Drew blinked his bloodshot eyes to clear them of the gas and looked up, finally realizing just what depth of shit he’d waded into. “Reiz?” he said fearfully. “How the hell did you escape from the sable wight?”
Saul was taken aback. “What sable wight?”
Drew squinted in confusion, iridescent tears streaming from the corners of his eyes. “Uh, the sable wight we set on you at the factory?”
It hit Saul then, what awful truth Drew was implying. The sable wight that had been reported near the Karthen Street Bridge, the one Berkowitz and Romano had been assigned to wrangle…that creature’s appearance on the same day as Tanner’s kidnapping hadn’t been sheer coincidence. The wight had been part of Muntz’s plan to get revenge on Saul.
Frankly, a sable wight, a rare but naturally occurring creature that lived in abandoned buildings, was far more Muntz’s style than a manticore, an undead monster impossible for anyone other than a highly skilled necromancer to
create.
Wights were easy to lure into magic traps. They were easy to hold inside those traps for lengthy periods. And they were easy to sic on your enemies when the time was right.
Wights were also extremely effective killing machines, and they were insatiable. Once they got a taste for someone, they wouldn’t stop until they consumed that person or died trying.
Death by sable wight was also far crueler than death by manticore. The sensation of having your life force slowly consumed was worse than any pain, and it instilled in the victim feelings of melancholy so intense that some people were driven to suicide rather than self-defense.
Saul had been fed on by a sable wight exactly once, during a missing persons case five years ago. He’d had nightmares every night for six months afterward, and sometimes, they still came back to haunt him.
Today, Tanner had been through that same experience—Muntz had fed him to a sable wight like a fucking steak—and Tanner hadn’t even known what was happening to him.
Saul felt sick again, but this time, he had nothing to purge.

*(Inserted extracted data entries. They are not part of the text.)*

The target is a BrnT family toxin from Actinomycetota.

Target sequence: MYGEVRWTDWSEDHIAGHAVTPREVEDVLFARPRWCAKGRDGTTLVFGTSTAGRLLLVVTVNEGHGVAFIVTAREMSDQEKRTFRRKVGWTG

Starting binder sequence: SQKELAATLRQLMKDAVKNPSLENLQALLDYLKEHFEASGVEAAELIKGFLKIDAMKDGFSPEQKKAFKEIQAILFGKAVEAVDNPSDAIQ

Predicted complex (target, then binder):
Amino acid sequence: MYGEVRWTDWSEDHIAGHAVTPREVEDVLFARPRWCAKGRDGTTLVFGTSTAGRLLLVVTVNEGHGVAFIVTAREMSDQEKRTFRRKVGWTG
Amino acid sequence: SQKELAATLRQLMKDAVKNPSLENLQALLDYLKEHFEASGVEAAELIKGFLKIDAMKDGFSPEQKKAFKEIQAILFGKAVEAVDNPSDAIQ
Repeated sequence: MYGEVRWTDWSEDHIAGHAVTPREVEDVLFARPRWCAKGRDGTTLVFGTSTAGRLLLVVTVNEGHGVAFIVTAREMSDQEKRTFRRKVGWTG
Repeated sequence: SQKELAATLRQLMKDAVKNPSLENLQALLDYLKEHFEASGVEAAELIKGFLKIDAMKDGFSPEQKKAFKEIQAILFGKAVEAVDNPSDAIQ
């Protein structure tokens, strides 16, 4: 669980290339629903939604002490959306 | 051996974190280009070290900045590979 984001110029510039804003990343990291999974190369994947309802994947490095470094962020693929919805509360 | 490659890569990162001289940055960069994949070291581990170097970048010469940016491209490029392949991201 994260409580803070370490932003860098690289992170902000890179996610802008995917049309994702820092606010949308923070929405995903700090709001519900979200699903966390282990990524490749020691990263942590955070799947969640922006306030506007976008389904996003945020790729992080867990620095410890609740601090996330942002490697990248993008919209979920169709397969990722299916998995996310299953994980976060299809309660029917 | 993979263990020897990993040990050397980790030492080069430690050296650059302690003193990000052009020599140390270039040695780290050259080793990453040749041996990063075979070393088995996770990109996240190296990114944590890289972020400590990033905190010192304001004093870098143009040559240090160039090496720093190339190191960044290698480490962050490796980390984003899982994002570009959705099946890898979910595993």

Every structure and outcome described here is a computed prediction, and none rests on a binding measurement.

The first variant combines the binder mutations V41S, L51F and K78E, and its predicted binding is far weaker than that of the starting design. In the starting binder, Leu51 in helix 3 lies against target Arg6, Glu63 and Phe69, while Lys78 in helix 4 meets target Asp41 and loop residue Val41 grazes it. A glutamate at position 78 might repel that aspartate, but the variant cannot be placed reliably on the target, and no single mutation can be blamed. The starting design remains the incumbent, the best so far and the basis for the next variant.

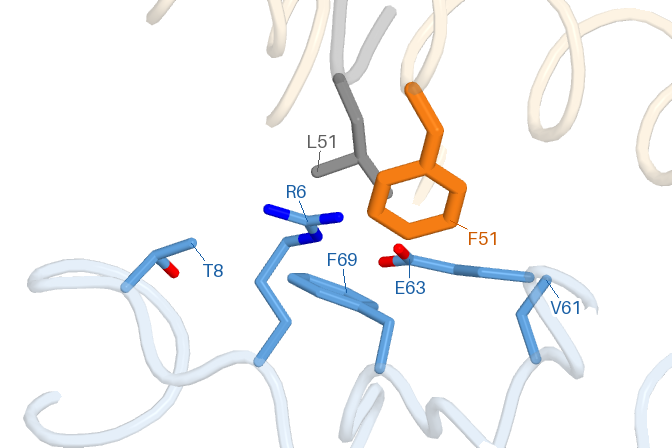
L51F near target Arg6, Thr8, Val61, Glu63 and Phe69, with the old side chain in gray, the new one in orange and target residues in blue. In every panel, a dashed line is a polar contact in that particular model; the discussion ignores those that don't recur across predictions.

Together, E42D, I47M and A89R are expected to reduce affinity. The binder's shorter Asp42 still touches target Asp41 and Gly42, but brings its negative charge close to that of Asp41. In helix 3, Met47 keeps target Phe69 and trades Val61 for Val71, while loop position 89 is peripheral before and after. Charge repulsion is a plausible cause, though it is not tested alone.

So instead, he funneled his nausea into his rising rage and growled, “That wasn’t me!”
“Huh?” Don mumbled, his entire face now covered in a garish bloody mask. “What wasn’t you?”
“The person you kidnapped this morning,” Saul said. “That wasn’t me. That was my twin brother, my mundane brother. Who, until you chuckleheads tortured him half to death, didn’t even have the Sight.”
Don and Drew gawped at him, uncomprehending, as the words slowly sank into their minds. When the understanding finally clicked into place, they both went very pale and very still.
“W-We…” Don stammered. “We didn’t know you had a brother. Much less an identical twin. If we’d known, we’d have—”
“You would’ve done whatever Muntz told you to do,” Saul snapped. “And let’s face it. He probably would’ve told you to grab my brother anyway. Because as much as he wants me dead and gone, he wants me to suffer all the more. Ed Muntz is a cold, vindictive son of a bitch who has no problem killing innocent people. As evidenced by the fact he burned an eighteen-year-old girl to death this morning. A teenage girl!”